__WHAT TO WORK ON__: Pull each line containing "with" from the data.

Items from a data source

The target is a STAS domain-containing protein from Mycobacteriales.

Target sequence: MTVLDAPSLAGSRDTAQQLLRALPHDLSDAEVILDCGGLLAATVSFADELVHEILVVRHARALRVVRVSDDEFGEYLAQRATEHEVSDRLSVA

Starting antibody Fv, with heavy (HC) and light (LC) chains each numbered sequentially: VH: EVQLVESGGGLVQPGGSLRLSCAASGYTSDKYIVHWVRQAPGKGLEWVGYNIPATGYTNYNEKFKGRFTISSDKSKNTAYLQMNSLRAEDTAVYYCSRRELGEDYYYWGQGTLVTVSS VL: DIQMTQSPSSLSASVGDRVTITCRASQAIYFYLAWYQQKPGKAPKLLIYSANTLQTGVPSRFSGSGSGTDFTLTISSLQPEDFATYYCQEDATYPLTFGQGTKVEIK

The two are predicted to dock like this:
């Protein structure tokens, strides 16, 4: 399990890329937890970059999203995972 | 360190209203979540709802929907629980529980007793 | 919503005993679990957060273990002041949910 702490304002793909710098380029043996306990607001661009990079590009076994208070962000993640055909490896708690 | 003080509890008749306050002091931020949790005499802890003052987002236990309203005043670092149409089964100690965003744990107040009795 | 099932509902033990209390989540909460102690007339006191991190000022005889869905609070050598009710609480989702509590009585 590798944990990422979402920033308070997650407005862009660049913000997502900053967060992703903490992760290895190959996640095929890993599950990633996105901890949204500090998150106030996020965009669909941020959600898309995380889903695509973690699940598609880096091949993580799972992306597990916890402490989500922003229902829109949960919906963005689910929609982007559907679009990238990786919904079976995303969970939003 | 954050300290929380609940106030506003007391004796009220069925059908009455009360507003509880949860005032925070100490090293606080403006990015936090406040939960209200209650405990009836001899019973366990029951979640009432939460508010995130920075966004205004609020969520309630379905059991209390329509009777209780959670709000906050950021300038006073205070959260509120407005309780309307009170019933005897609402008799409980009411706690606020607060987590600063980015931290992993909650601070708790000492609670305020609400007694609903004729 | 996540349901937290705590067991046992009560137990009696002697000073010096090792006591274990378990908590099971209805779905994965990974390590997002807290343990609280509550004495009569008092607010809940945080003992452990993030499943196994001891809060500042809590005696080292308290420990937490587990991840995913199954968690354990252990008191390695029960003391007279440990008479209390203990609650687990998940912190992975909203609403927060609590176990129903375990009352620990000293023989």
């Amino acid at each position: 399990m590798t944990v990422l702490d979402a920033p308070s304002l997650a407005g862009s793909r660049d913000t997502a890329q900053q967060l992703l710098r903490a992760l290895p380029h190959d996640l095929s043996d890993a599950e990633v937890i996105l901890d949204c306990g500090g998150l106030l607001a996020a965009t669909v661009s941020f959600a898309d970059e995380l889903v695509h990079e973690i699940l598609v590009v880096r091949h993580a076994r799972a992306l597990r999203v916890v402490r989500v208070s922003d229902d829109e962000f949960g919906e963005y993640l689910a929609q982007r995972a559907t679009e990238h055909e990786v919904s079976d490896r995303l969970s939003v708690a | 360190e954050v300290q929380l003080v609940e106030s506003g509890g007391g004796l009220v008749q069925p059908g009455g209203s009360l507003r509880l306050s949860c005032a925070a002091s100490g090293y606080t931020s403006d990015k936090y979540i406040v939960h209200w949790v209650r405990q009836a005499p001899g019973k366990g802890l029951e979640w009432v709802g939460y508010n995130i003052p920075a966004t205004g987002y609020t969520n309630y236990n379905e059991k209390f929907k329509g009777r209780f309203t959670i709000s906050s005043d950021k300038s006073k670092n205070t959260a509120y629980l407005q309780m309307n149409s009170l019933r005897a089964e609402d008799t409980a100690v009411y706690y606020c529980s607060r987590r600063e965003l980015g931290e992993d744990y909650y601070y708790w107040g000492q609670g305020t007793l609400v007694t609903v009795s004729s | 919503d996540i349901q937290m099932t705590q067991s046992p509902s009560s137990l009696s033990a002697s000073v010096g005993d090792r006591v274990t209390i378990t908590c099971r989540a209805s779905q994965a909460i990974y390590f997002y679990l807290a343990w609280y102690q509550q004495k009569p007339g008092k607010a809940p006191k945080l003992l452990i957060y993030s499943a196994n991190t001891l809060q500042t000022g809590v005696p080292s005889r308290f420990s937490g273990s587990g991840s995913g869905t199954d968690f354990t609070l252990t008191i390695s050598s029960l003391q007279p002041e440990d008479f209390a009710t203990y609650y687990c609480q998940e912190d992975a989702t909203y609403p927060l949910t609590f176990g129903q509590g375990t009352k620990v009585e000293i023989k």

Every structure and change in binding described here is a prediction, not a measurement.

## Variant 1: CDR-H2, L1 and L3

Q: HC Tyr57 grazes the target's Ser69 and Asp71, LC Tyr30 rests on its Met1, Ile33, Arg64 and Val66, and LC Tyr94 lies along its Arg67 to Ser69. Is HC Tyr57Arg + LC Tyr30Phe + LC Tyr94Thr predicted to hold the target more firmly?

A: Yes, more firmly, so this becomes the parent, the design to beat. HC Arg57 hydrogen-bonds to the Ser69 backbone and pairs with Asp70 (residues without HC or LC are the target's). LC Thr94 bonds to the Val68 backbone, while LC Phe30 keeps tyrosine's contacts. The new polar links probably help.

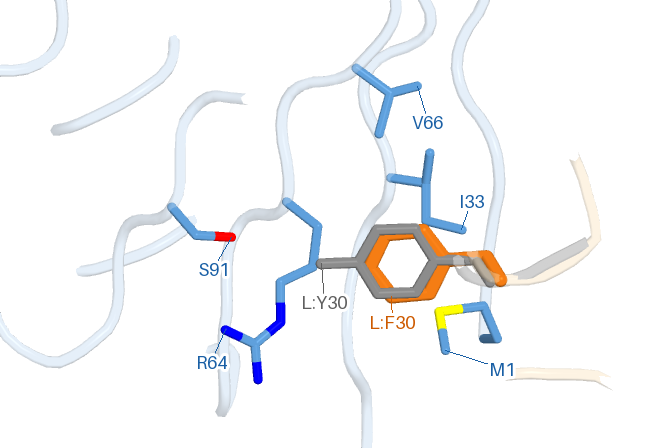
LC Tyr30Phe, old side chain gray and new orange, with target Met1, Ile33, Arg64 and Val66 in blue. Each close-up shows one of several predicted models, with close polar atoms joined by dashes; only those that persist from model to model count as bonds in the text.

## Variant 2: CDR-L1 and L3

__EXPECTED ANSWER__:
Starting antibody Fv, with heavy (HC) and light (LC) chains each numbered sequentially: VH: EVQLVESGGGLVQPGGSLRLSCAASGYTSDKYIVHWVRQAPGKGLEWVGYNIPATGYTNYNEKFKGRFTISSDKSKNTAYLQMNSLRAEDTAVYYCSRRELGEDYYYWGQGTLVTVSS VL: DIQMTQSPSSLSASVGDRVTITCRASQAIYFYLAWYQQKPGKAPKLLIYSANTLQTGVPSRFSGSGSGTDFTLTISSLQPEDFATYYCQEDATYPLTFGQGTKVEIK
A: Yes, more firmly, so this becomes the parent, the design to beat. HC Arg57 hydrogen-bonds to the Ser69 backbone and pairs with Asp70 (residues without HC or LC are the target's). LC Thr94 bonds to the Val68 backbone, while LC Phe30 keeps tyrosine's contacts. The new polar links probably help.
LC Tyr30Phe, old side chain gray and new orange, with target Met1, Ile33, Arg64 and Val66 in blue. Each close-up shows one of several predicted models, with close polar atoms joined by dashes; only those that persist from model to model count as bonds in the text.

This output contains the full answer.